Records from a data collection:
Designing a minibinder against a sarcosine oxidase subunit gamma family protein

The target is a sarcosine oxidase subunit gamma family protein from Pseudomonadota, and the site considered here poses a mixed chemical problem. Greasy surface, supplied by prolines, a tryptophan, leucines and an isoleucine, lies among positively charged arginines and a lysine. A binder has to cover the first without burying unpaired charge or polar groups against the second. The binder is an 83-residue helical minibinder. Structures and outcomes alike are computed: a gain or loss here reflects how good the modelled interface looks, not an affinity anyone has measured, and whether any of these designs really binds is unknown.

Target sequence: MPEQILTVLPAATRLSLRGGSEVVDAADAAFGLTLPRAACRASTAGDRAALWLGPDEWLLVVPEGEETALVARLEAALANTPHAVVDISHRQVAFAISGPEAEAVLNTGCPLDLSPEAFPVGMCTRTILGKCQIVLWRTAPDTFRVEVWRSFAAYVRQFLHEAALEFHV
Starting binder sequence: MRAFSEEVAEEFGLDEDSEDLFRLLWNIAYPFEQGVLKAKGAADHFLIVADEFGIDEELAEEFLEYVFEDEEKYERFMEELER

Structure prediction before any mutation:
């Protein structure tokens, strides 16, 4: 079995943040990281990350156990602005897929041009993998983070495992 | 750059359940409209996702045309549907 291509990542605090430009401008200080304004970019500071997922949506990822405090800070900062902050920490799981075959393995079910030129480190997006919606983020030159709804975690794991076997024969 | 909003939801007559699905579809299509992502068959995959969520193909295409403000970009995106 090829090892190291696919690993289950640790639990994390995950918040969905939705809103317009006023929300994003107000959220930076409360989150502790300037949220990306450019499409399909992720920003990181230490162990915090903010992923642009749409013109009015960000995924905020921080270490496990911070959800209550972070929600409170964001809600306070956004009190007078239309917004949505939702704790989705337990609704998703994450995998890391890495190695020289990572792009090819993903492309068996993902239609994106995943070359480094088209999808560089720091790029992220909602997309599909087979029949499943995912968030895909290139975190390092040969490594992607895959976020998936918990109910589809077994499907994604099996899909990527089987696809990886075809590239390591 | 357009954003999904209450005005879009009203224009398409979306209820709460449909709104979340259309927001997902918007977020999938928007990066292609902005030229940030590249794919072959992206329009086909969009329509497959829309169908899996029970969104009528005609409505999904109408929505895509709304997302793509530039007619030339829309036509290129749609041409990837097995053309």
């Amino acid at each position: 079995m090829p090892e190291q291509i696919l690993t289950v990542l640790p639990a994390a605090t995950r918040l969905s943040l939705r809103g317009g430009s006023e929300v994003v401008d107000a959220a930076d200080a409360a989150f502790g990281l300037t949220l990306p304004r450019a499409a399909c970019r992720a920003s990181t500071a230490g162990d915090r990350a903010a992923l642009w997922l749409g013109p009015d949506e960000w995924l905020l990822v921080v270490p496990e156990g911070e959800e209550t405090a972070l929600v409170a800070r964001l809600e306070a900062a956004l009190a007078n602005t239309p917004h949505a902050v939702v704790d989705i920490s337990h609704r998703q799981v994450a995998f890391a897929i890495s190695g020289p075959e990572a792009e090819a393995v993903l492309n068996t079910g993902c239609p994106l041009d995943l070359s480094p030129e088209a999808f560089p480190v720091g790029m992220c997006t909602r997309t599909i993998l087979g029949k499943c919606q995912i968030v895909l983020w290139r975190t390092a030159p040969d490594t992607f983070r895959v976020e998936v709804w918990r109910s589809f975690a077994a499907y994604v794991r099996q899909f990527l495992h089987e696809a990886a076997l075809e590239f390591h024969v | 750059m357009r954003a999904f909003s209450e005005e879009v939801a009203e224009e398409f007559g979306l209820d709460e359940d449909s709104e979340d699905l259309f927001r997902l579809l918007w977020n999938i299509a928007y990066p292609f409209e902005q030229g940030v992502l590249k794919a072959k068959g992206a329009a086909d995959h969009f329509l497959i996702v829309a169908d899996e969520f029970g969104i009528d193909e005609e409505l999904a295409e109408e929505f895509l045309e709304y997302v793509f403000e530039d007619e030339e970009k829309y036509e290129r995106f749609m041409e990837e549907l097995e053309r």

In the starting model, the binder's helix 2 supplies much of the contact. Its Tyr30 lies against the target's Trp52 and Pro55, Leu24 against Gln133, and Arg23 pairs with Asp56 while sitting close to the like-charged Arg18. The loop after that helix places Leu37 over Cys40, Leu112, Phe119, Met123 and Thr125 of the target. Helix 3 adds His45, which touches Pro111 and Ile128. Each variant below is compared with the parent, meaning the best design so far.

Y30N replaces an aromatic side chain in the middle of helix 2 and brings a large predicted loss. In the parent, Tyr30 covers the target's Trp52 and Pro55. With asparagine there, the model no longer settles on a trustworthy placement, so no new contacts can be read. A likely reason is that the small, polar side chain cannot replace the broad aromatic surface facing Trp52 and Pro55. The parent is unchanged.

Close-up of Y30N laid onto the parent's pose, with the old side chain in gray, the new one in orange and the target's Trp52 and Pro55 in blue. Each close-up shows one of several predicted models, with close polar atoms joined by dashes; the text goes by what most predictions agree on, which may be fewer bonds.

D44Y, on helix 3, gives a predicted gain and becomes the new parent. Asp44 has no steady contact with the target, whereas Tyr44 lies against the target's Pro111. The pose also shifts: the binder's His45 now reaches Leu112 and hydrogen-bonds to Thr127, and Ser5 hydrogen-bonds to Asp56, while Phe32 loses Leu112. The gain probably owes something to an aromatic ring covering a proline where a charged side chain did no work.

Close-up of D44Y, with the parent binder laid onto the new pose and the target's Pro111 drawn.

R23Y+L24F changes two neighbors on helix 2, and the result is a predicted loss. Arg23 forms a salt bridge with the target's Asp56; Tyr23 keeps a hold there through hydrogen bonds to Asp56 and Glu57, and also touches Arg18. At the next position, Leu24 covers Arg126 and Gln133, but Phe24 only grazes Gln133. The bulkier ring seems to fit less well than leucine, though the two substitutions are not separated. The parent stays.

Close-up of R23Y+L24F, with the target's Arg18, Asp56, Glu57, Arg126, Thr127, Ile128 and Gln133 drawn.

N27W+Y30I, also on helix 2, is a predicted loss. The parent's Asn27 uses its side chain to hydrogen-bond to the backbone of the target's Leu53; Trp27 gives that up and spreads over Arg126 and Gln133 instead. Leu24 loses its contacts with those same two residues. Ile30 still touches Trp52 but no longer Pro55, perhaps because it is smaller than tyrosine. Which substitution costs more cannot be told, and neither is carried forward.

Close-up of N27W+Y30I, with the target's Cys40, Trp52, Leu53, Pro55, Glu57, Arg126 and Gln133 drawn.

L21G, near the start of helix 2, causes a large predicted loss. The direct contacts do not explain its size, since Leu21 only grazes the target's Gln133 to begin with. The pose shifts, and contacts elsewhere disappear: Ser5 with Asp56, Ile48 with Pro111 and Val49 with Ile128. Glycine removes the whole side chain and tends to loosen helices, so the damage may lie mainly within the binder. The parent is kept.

- _What to produce_: Among the lines above, return each one holding the string "sequence".

- _Answer area_:
Target sequence: MPEQILTVLPAATRLSLRGGSEVVDAADAAFGLTLPRAACRASTAGDRAALWLGPDEWLLVVPEGEETALVARLEAALANTPHAVVDISHRQVAFAISGPEAEAVLNTGCPLDLSPEAFPVGMCTRTILGKCQIVLWRTAPDTFRVEVWRSFAAYVRQFLHEAALEFHV
Starting binder sequence: MRAFSEEVAEEFGLDEDSEDLFRLLWNIAYPFEQGVLKAKGAADHFLIVADEFGIDEELAEEFLEYVFEDEEKYERFMEELER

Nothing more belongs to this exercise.